The 10.5m-long, cylindrical space lab is presently unmanned for the time being – Chinese astronauts (yuhangyuans) are scheduled to visit it in 2012.
Tiangong means “heavenly palace” in Chineseand the launch is a first step towards China constructing a 60 tonne space station by 2020.
Yang Hong, chief designer of Tiangong-1’s said: “Rendezvous and docking is a sophisticated technology. It’s also essential to building China’s own space station.”
China is expected to launch another unmanned spacecraft, Shenzhou 8, in a few weeks’ time and will try to link the pair together as a practice docking exercise in preparation for two manned missions (Shenzhou 9 and 10) in 2012. Two or three yuhangyuans are expected to live aboard the conjoined space vehicles for up to two weeks at a time.
The Tiangong project is STEP 2 of a three-step strategy:
STEP1 was the development of the Shenzhou capsule system enabling, since 2003, six Chinese nationals to go up into orbit – then the technologies needed for spacewalking and docking – now in progress – and the final STEP 3, construction of the space station (concept drawings show a 20-22 tonne core module flanked by two smaller lab vessels).
At approximately 60 tonnes in mass, the future space station would be very much smaller than the 400-tonne International Space Station (ISS) operated by the US, Russia, Europe, Canada and Japan.
The station will be supplied with fuel, food, water, air, and spare parts by freighters in the same way robotic cargo ships stock the ISS.
China has already invested billions of dollars in its space programme, launching two Moon orbiting satellite space missions – a third mission is expected to put a rover on the lunar surface.
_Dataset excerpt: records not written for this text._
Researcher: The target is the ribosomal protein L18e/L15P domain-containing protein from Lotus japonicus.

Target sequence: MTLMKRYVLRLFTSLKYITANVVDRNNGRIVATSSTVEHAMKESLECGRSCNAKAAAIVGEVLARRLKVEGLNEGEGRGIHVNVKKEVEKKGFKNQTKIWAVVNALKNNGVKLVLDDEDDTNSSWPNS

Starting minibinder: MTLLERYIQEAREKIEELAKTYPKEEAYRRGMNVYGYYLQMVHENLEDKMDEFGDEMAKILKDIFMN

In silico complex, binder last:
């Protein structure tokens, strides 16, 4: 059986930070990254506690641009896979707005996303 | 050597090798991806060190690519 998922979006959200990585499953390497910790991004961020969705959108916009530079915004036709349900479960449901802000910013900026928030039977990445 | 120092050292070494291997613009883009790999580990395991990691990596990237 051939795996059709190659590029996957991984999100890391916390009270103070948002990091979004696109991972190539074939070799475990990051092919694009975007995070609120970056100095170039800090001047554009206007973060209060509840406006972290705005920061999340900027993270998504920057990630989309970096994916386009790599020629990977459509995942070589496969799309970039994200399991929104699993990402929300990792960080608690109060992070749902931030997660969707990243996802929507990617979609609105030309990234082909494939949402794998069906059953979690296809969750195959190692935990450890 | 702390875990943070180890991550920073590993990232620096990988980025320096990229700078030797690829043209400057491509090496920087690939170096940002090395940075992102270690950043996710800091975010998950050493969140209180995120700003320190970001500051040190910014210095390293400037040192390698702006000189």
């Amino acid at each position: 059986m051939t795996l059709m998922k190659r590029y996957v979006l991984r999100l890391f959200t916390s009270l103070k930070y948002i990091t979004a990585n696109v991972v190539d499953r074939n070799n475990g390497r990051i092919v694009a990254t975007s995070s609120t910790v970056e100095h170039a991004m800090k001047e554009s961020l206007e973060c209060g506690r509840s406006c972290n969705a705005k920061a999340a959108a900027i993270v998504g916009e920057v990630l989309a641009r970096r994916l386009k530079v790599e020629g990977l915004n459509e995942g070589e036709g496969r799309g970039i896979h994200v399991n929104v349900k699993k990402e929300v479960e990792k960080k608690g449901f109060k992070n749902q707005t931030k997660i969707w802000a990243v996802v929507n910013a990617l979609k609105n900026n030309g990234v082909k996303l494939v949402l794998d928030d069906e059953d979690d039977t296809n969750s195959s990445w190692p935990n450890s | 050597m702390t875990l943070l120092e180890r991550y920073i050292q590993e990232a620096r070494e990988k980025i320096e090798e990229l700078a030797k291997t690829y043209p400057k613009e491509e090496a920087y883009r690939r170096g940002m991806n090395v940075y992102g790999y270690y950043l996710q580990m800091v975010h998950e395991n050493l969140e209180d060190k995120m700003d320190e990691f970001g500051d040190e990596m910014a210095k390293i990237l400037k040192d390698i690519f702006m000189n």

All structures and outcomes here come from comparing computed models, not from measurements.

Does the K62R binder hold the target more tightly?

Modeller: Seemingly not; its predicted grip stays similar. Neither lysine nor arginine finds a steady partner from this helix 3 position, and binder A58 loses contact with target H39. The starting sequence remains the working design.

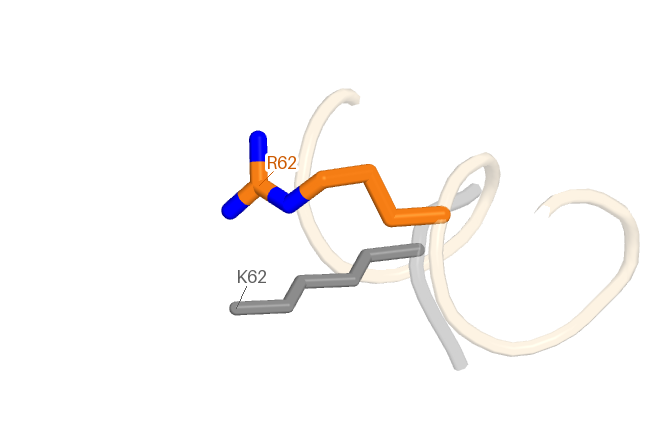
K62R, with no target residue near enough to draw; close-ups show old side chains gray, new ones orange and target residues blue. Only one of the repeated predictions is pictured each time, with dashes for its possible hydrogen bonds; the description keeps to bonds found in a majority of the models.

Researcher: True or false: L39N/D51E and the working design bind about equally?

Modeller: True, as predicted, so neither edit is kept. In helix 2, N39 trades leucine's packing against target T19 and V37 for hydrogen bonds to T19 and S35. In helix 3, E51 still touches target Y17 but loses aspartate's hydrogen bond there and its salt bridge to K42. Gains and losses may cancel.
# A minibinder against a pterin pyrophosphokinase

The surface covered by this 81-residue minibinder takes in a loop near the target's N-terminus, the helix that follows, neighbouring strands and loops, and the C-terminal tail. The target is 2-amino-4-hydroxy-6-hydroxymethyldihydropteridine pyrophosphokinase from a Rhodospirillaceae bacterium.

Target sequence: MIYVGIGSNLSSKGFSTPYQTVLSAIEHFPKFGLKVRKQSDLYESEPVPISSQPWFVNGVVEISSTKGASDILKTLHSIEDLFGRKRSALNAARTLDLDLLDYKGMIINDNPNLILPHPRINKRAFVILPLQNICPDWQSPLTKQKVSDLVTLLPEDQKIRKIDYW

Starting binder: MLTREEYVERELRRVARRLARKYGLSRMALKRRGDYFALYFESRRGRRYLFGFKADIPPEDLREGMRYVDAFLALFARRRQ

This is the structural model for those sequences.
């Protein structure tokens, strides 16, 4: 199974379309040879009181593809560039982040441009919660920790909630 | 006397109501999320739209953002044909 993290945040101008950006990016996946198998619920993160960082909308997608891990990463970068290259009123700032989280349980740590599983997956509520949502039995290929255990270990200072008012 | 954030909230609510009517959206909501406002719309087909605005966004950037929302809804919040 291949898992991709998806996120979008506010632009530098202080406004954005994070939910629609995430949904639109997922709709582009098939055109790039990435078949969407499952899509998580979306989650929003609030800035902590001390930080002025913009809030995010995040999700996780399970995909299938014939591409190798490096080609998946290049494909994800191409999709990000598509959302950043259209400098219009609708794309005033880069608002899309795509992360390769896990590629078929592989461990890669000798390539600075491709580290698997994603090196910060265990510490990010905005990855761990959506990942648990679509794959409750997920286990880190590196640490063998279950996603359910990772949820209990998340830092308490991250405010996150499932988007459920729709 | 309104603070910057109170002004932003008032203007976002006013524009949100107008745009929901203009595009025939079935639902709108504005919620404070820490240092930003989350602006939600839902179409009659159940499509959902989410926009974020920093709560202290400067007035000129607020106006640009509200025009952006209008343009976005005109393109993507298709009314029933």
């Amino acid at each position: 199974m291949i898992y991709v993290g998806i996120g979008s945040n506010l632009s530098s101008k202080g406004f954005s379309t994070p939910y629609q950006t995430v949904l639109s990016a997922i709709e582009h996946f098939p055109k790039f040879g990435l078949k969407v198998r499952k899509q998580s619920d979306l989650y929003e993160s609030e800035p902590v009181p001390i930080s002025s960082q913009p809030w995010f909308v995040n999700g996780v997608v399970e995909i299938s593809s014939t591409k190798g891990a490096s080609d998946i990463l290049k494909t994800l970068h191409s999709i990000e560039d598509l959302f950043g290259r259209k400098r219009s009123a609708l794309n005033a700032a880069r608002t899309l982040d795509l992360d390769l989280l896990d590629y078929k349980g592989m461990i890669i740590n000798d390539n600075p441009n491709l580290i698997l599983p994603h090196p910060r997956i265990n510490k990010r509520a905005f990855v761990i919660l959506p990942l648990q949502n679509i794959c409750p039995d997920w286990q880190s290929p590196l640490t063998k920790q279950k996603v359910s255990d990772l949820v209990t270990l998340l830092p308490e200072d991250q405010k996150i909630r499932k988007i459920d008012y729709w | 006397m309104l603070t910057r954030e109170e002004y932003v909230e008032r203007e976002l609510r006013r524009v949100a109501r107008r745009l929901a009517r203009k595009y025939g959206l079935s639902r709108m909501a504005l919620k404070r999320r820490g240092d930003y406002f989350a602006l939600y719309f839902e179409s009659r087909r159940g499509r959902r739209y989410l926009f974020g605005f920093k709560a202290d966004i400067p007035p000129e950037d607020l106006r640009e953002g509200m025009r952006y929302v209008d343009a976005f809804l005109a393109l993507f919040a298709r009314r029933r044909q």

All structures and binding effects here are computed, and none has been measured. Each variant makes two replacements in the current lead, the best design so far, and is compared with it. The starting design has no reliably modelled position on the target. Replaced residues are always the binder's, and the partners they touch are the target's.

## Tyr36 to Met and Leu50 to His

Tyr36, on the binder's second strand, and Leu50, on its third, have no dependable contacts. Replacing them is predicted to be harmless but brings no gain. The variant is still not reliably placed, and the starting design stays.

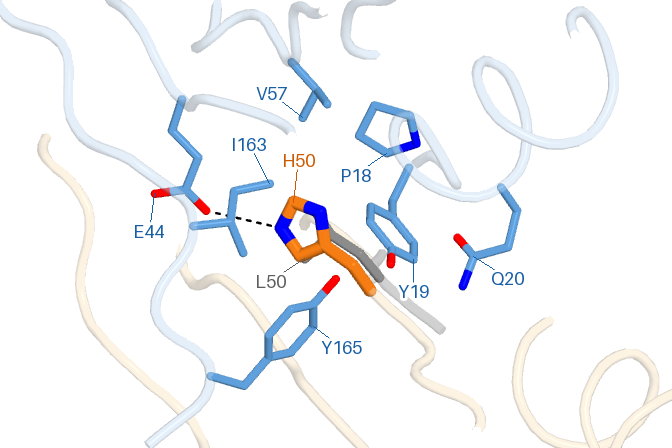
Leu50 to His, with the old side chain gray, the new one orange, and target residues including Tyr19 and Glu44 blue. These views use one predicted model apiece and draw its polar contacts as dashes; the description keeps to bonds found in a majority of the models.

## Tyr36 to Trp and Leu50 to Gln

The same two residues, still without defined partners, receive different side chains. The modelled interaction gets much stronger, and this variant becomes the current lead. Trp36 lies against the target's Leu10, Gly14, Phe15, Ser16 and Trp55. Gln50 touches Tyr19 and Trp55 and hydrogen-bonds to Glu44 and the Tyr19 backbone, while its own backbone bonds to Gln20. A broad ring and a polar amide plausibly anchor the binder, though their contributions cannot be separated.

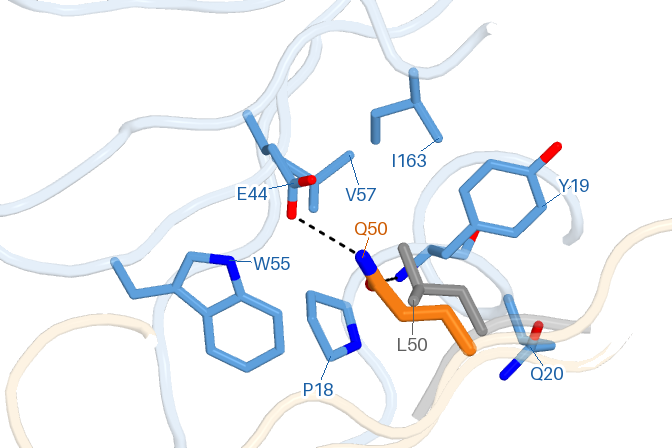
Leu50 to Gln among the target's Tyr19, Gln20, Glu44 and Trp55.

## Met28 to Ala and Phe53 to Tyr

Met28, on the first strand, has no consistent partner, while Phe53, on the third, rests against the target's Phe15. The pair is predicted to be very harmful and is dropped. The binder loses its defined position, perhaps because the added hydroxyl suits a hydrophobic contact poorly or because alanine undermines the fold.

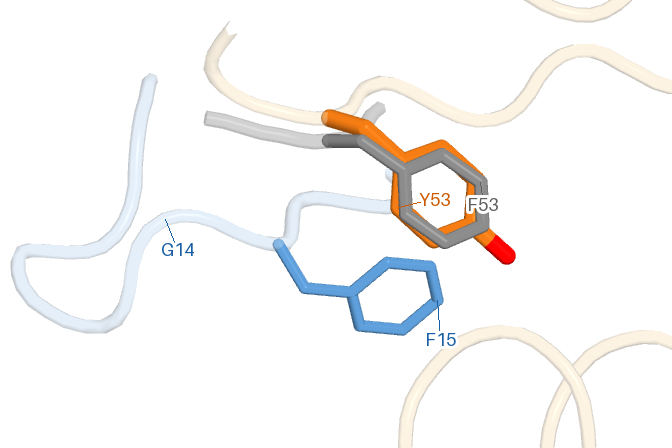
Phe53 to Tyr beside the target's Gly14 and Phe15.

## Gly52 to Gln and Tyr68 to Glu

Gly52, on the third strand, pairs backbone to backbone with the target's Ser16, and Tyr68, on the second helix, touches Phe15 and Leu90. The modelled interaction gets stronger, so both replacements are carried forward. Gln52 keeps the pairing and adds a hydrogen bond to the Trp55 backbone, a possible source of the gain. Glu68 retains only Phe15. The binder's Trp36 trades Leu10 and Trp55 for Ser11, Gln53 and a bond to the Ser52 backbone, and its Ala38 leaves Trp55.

The Asian country is also busily deploying its own Sat-Nav system known as BeiDou, or Compass.
Soon a larger rocket, The Long March 5, will be able to launch over 20 tonnes into a low-Earth orbit – necessary for the construction of a space station. Tiangong-1 has a pre-supposed two-year lifetime, it will be followed by a second lab and maybe even a third.
China says that at the end of their missions, the modules will be burnt up in the atmosphere before falling into the Pacific Ocean.